[WHAT YOU HAVE TO DO] Please copy out every line of the listing below in which the word "with" appears.

[SUPPLIED DATA]
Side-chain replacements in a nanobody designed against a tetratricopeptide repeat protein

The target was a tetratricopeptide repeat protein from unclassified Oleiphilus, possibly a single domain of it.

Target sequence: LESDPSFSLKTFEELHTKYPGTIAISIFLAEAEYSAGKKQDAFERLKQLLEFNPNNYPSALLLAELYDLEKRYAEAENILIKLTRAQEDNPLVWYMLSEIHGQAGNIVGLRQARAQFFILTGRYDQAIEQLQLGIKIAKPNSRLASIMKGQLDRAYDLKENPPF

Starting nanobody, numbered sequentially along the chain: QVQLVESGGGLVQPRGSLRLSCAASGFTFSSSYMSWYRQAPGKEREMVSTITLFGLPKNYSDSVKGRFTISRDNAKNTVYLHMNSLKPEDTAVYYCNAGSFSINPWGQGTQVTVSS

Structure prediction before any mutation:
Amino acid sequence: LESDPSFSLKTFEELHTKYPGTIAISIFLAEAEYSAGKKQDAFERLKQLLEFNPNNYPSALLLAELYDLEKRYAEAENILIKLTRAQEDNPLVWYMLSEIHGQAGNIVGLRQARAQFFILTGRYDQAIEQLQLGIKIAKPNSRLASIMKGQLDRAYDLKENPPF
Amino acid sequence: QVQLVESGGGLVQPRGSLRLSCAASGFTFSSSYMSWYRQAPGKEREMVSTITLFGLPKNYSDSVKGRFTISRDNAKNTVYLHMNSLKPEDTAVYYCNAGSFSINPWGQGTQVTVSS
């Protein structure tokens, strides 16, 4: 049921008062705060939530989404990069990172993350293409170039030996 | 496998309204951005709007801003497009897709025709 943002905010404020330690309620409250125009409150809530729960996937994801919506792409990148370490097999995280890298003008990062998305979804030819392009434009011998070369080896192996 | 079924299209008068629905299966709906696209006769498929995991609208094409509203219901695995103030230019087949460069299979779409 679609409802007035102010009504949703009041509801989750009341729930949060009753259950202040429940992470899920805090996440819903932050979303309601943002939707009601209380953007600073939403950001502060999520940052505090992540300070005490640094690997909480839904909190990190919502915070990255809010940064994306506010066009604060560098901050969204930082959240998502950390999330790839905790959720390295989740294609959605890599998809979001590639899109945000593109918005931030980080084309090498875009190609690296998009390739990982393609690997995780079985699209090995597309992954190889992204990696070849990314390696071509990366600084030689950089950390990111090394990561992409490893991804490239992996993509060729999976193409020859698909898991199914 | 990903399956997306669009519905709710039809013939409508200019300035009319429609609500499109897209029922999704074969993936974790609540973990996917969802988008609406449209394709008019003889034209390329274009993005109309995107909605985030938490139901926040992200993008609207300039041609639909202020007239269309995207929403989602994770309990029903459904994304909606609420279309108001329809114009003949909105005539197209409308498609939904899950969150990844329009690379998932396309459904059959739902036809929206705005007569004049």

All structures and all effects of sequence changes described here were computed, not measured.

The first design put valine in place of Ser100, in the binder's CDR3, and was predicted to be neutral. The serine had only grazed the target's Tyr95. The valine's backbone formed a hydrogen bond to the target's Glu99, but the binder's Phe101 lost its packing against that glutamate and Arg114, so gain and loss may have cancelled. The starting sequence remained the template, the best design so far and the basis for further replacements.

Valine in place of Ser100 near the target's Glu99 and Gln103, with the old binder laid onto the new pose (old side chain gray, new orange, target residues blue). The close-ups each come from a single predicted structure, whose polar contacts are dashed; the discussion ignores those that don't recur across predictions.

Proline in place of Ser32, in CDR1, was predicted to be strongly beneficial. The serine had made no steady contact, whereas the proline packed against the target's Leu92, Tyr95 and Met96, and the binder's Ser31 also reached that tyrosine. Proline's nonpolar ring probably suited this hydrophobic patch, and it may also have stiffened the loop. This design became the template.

...

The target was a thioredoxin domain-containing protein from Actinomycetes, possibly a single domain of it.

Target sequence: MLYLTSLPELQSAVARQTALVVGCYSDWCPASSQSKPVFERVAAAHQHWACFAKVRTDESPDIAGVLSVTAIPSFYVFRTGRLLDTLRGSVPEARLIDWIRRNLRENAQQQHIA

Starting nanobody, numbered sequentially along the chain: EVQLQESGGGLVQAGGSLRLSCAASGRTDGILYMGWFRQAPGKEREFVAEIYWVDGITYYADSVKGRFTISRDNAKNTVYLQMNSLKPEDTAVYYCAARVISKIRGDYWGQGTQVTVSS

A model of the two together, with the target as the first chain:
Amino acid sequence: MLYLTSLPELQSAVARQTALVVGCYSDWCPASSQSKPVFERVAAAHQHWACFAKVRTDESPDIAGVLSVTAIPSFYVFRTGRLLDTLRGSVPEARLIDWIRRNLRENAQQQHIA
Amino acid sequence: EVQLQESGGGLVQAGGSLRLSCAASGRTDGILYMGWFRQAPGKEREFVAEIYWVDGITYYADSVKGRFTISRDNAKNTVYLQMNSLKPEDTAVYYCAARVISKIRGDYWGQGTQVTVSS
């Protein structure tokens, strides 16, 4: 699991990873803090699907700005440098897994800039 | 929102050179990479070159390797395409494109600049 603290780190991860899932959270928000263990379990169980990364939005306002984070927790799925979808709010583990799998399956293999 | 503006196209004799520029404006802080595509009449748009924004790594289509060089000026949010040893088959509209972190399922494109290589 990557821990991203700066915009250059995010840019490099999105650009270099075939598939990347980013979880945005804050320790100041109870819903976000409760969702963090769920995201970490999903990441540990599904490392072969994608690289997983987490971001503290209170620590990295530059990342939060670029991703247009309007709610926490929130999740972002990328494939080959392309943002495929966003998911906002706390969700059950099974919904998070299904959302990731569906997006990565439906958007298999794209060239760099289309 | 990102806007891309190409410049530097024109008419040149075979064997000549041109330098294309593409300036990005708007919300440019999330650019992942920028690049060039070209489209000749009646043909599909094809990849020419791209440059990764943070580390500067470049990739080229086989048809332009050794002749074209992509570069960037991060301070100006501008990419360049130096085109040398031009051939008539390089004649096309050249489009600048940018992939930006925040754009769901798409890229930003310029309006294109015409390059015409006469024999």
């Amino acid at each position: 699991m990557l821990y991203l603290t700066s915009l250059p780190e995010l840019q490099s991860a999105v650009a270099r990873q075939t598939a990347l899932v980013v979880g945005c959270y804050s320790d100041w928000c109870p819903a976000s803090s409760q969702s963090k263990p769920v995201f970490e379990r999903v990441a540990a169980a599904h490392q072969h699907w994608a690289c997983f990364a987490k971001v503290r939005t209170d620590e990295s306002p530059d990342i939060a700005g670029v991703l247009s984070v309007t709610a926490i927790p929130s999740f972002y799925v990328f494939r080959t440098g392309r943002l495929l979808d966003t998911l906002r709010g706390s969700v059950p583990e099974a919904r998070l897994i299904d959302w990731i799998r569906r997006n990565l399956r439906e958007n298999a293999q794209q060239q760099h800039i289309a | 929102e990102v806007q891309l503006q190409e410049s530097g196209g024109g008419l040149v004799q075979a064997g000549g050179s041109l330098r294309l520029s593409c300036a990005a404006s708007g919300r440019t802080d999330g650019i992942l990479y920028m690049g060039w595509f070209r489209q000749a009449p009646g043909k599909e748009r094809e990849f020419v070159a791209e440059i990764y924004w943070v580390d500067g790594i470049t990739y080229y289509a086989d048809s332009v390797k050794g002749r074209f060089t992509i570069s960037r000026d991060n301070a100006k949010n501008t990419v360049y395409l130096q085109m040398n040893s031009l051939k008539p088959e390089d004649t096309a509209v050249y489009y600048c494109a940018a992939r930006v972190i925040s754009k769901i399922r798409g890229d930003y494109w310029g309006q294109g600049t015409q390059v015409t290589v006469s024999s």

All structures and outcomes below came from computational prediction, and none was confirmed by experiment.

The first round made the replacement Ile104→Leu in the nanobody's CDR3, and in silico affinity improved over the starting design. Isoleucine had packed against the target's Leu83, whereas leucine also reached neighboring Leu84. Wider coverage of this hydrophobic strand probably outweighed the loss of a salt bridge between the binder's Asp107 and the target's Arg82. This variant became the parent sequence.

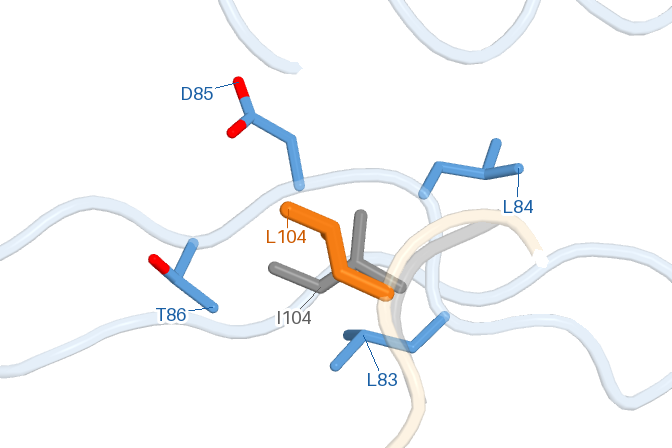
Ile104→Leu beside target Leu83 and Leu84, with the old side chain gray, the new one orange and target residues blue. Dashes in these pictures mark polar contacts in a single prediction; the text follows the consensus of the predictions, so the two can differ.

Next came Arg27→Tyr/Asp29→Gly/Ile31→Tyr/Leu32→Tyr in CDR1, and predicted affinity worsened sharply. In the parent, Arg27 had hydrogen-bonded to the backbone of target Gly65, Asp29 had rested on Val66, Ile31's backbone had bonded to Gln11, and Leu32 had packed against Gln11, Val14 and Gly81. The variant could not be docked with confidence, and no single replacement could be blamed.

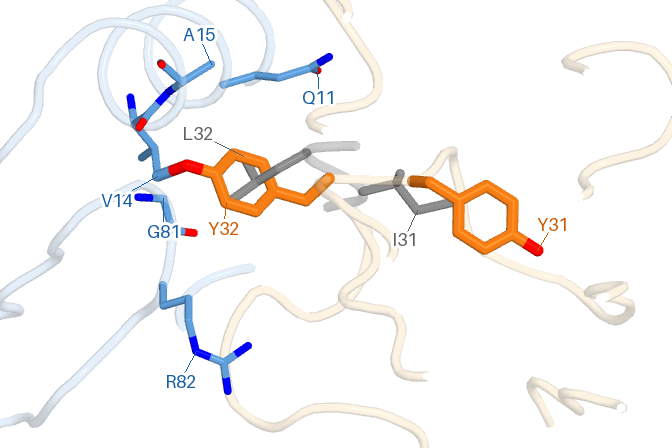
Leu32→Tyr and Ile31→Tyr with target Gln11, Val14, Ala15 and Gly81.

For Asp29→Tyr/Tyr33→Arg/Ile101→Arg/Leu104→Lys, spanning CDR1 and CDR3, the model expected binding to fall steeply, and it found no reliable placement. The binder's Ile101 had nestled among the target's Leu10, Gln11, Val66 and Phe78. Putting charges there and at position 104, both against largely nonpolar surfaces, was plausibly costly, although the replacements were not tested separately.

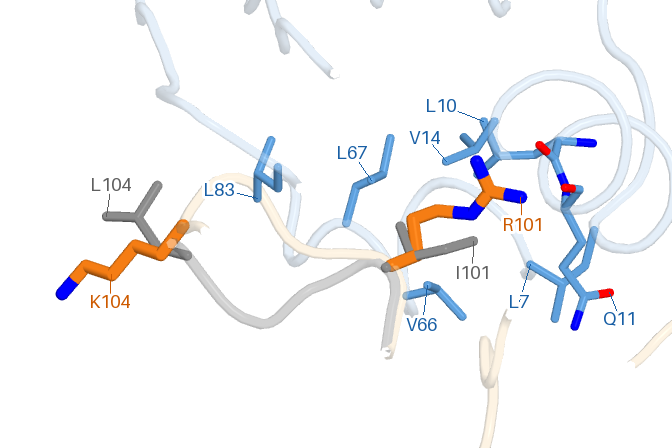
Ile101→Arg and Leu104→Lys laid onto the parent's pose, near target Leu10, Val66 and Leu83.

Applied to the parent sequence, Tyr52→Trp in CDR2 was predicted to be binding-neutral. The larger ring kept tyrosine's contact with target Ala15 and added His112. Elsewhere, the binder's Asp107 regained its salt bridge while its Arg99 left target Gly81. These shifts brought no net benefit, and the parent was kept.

[RESULT OF THIS EXERCISE]
Valine in place of Ser100 near the target's Glu99 and Gln103, with the old binder laid onto the new pose (old side chain gray, new orange, target residues blue). The close-ups each come from a single predicted structure, whose polar contacts are dashed; the discussion ignores those that don't recur across predictions.
A model of the two together, with the target as the first chain:
Ile104→Leu beside target Leu83 and Leu84, with the old side chain gray, the new one orange and target residues blue. Dashes in these pictures mark polar contacts in a single prediction; the text follows the consensus of the predictions, so the two can differ.
Next came Arg27→Tyr/Asp29→Gly/Ile31→Tyr/Leu32→Tyr in CDR1, and predicted affinity worsened sharply. In the parent, Arg27 had hydrogen-bonded to the backbone of target Gly65, Asp29 had rested on Val66, Ile31's backbone had bonded to Gln11, and Leu32 had packed against Gln11, Val14 and Gly81. The variant could not be docked with confidence, and no single replacement could be blamed.
Leu32→Tyr and Ile31→Tyr with target Gln11, Val14, Ala15 and Gly81.
Applied to the parent sequence, Tyr52→Trp in CDR2 was predicted to be binding-neutral. The larger ring kept tyrosine's contact with target Ala15 and added His112. Elsewhere, the binder's Asp107 regained its salt bridge while its Arg99 left target Gly81. These shifts brought no net benefit, and the parent was kept.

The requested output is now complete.